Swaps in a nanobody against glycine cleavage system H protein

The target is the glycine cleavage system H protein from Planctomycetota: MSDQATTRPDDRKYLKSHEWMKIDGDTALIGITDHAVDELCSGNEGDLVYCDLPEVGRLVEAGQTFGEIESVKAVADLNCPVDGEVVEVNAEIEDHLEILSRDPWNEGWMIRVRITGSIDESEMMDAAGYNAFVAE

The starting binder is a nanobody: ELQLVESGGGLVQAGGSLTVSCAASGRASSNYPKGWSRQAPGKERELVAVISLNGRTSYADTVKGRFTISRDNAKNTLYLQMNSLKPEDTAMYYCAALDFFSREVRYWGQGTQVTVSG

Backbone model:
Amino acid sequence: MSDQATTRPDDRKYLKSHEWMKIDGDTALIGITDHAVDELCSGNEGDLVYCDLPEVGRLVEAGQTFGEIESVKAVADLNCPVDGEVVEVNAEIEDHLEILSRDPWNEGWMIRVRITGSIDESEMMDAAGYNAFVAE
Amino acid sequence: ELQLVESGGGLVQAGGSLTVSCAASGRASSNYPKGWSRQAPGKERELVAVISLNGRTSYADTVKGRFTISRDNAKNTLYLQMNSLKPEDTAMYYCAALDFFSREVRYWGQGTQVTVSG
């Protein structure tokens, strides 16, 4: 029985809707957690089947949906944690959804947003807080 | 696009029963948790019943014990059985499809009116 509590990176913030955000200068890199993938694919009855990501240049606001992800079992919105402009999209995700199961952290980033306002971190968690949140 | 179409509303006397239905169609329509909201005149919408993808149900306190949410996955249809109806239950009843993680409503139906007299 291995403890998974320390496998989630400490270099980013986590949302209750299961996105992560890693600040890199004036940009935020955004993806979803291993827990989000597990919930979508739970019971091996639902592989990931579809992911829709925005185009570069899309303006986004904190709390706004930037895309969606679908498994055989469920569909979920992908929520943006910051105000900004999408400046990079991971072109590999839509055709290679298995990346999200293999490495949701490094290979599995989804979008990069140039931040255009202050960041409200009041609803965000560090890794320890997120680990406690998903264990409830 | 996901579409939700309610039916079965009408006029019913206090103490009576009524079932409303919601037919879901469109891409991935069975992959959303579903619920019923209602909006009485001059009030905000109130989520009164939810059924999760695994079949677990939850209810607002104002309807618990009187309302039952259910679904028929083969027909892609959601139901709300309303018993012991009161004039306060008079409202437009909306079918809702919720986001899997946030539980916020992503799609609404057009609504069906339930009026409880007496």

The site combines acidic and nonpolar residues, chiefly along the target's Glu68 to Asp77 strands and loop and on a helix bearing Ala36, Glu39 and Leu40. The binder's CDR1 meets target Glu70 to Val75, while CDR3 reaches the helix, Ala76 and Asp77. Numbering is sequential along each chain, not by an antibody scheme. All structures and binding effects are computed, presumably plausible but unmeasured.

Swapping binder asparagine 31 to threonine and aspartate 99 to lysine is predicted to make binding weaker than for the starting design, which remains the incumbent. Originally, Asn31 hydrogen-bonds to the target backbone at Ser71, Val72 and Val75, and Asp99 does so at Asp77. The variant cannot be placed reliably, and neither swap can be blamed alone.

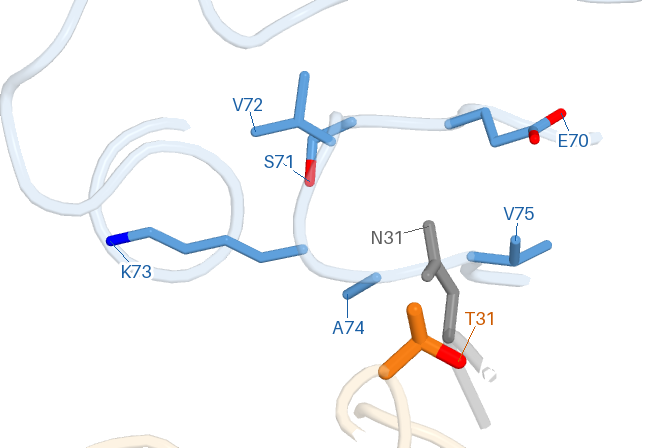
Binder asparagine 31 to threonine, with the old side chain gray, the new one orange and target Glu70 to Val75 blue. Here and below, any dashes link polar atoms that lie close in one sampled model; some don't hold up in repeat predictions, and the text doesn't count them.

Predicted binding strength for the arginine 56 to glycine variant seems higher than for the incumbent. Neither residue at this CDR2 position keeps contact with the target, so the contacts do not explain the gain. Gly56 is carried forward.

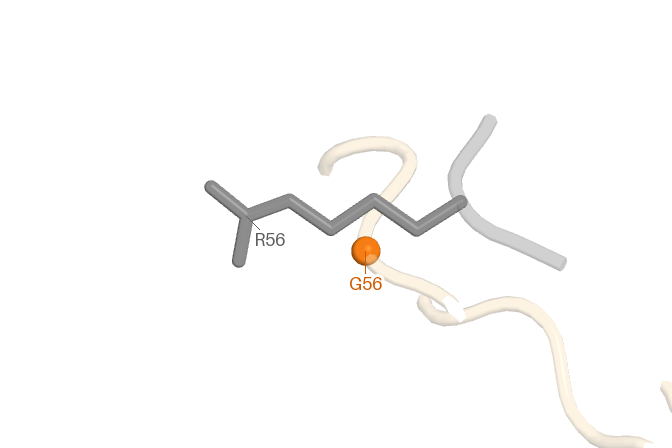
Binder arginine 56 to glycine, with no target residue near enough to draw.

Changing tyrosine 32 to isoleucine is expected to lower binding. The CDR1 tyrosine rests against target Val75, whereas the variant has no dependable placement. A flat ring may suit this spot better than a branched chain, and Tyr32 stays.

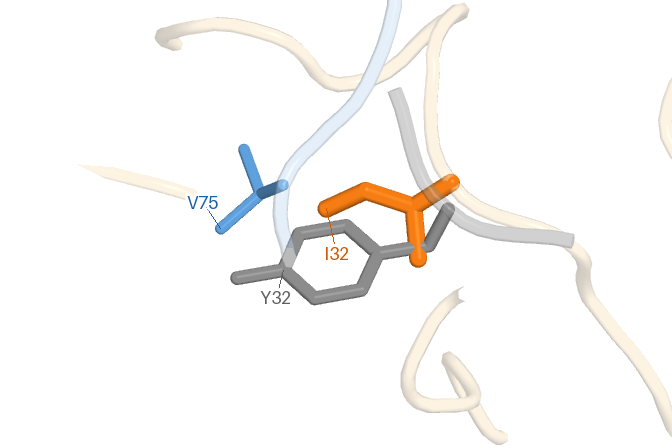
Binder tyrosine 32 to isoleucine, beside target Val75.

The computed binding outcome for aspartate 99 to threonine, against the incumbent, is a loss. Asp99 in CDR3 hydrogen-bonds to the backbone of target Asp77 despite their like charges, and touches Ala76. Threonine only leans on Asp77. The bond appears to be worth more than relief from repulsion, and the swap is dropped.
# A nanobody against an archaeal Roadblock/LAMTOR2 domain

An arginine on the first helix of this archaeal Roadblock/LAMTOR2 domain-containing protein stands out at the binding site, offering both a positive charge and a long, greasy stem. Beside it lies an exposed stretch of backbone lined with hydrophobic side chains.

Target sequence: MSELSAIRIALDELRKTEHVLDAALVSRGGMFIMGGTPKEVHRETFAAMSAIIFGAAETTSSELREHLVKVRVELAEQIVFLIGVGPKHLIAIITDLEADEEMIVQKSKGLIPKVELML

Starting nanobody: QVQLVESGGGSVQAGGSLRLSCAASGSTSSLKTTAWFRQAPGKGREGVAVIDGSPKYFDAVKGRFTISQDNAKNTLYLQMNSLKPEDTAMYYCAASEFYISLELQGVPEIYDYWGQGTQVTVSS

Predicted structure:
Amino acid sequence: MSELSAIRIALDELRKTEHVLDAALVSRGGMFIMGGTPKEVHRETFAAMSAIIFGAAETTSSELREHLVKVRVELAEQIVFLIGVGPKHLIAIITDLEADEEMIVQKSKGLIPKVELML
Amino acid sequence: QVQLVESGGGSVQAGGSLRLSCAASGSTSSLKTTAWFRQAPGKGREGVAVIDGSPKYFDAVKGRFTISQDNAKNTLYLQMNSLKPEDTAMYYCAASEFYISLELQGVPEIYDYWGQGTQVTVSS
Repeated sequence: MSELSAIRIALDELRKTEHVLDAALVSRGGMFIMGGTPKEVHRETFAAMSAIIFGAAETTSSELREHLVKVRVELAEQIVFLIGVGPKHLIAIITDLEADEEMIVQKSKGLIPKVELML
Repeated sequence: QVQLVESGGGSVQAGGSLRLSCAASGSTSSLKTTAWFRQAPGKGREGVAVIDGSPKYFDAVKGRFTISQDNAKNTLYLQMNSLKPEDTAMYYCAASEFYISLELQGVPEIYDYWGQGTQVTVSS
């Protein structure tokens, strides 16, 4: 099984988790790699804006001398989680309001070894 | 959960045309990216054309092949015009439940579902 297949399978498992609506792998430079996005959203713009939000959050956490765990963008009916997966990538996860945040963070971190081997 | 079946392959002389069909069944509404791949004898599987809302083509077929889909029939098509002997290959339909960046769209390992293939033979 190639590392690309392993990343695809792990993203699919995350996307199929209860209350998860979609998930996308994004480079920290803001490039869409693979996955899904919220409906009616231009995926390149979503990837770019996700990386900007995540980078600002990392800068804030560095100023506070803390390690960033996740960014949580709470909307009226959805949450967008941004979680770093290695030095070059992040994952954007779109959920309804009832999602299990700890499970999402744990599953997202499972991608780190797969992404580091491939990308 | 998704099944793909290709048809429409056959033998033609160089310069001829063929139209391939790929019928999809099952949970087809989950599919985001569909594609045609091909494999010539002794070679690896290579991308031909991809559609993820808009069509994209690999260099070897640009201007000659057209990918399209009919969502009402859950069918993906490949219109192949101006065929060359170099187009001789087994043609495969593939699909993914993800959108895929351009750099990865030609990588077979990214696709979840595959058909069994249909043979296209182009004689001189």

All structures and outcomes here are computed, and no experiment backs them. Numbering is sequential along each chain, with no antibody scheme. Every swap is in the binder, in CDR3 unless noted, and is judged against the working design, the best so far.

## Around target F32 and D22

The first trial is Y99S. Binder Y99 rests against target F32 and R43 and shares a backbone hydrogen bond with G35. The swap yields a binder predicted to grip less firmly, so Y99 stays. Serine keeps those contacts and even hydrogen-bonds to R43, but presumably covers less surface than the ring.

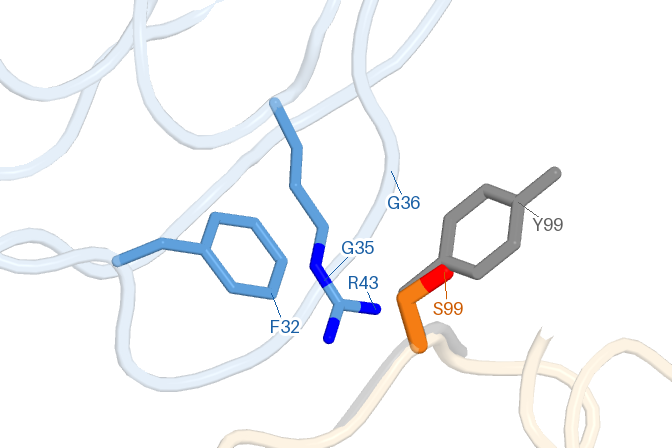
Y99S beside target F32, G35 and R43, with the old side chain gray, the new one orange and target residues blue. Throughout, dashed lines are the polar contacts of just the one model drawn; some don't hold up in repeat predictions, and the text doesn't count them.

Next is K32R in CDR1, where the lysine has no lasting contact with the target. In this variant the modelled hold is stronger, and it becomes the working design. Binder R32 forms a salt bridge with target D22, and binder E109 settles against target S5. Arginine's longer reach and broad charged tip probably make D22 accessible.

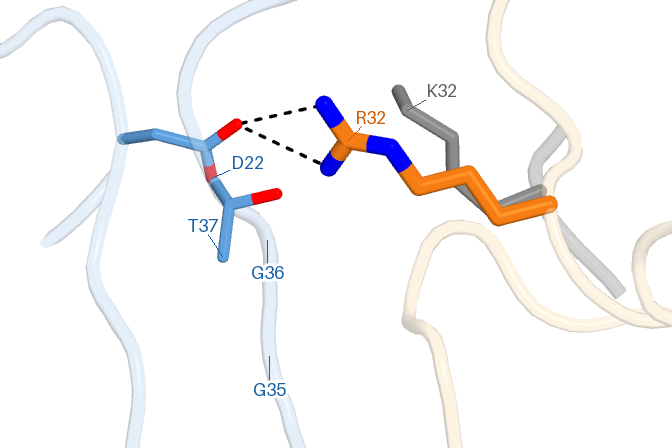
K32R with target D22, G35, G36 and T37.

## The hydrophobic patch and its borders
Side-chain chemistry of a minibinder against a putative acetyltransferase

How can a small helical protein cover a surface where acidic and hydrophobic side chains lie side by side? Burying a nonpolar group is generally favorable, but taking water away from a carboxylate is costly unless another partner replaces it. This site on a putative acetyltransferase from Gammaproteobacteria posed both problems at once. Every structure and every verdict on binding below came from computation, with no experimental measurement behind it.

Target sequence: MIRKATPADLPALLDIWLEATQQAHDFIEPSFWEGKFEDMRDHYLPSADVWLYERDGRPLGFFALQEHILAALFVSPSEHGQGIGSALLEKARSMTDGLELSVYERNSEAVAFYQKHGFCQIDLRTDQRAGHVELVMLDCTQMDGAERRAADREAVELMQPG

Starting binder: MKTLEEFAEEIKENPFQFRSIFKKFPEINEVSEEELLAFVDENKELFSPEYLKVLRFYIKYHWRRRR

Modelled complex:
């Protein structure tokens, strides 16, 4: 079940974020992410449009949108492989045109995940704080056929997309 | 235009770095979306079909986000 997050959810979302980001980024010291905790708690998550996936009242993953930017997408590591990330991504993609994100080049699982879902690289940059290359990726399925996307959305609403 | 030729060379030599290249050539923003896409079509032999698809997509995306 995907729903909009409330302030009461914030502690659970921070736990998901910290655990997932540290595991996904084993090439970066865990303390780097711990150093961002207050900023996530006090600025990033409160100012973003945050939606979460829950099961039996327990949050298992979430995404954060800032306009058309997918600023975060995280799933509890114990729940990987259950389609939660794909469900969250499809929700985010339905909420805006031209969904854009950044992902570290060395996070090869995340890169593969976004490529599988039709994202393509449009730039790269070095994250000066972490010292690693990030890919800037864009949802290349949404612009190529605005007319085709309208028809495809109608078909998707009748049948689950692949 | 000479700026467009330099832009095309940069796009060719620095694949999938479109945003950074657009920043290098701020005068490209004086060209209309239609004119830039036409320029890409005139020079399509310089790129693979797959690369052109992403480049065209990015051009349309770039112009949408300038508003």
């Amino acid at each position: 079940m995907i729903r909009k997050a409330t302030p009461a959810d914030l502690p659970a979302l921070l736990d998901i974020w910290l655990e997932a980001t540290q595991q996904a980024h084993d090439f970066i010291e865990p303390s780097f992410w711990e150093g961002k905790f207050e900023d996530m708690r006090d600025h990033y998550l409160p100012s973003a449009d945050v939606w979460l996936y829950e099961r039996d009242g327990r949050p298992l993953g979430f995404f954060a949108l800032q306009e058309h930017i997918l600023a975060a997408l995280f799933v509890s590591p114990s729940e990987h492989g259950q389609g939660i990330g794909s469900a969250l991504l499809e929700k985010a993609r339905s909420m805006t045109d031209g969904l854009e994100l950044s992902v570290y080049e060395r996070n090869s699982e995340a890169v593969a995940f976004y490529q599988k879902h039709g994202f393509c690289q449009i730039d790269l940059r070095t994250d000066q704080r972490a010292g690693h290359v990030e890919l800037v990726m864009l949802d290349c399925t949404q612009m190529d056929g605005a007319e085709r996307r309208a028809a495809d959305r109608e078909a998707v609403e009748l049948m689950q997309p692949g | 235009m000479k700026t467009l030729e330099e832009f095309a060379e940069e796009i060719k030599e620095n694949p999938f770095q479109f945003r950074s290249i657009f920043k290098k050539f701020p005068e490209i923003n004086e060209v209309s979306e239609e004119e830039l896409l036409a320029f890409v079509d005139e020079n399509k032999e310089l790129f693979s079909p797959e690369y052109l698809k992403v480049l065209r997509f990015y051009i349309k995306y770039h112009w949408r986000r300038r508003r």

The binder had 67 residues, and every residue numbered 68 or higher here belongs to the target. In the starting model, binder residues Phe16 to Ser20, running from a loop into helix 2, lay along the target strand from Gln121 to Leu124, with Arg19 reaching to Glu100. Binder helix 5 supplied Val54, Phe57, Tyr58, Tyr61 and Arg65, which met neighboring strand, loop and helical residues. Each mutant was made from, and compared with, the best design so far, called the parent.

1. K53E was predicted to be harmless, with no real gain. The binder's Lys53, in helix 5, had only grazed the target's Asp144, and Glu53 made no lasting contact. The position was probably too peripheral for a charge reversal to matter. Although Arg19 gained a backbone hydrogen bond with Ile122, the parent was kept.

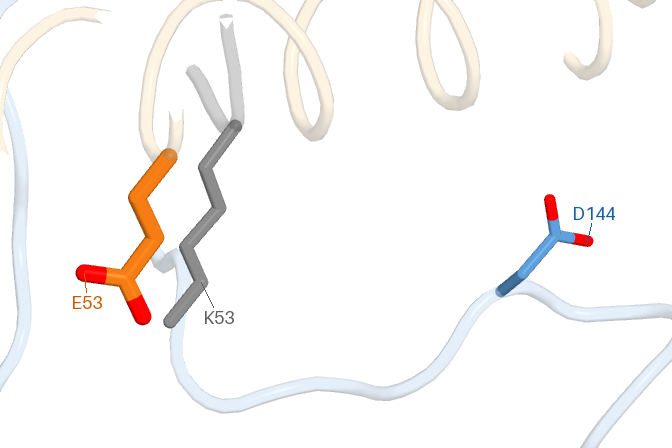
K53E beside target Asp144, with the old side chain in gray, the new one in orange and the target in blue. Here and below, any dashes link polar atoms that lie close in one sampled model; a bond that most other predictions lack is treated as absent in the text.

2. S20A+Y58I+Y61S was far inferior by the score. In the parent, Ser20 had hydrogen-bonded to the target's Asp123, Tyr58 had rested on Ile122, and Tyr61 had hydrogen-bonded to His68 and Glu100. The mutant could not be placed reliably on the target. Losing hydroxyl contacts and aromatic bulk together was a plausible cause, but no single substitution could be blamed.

Directions for this task =
In the listing, find all lines with the string "Repeated" and copy them.

Task result =
Repeated sequence: MSELSAIRIALDELRKTEHVLDAALVSRGGMFIMGGTPKEVHRETFAAMSAIIFGAAETTSSELREHLVKVRVELAEQIVFLIGVGPKHLIAIITDLEADEEMIVQKSKGLIPKVELML
Repeated sequence: QVQLVESGGGSVQAGGSLRLSCAASGSTSSLKTTAWFRQAPGKGREGVAVIDGSPKYFDAVKGRFTISQDNAKNTLYLQMNSLKPEDTAMYYCAASEFYISLELQGVPEIYDYWGQGTQVTVSS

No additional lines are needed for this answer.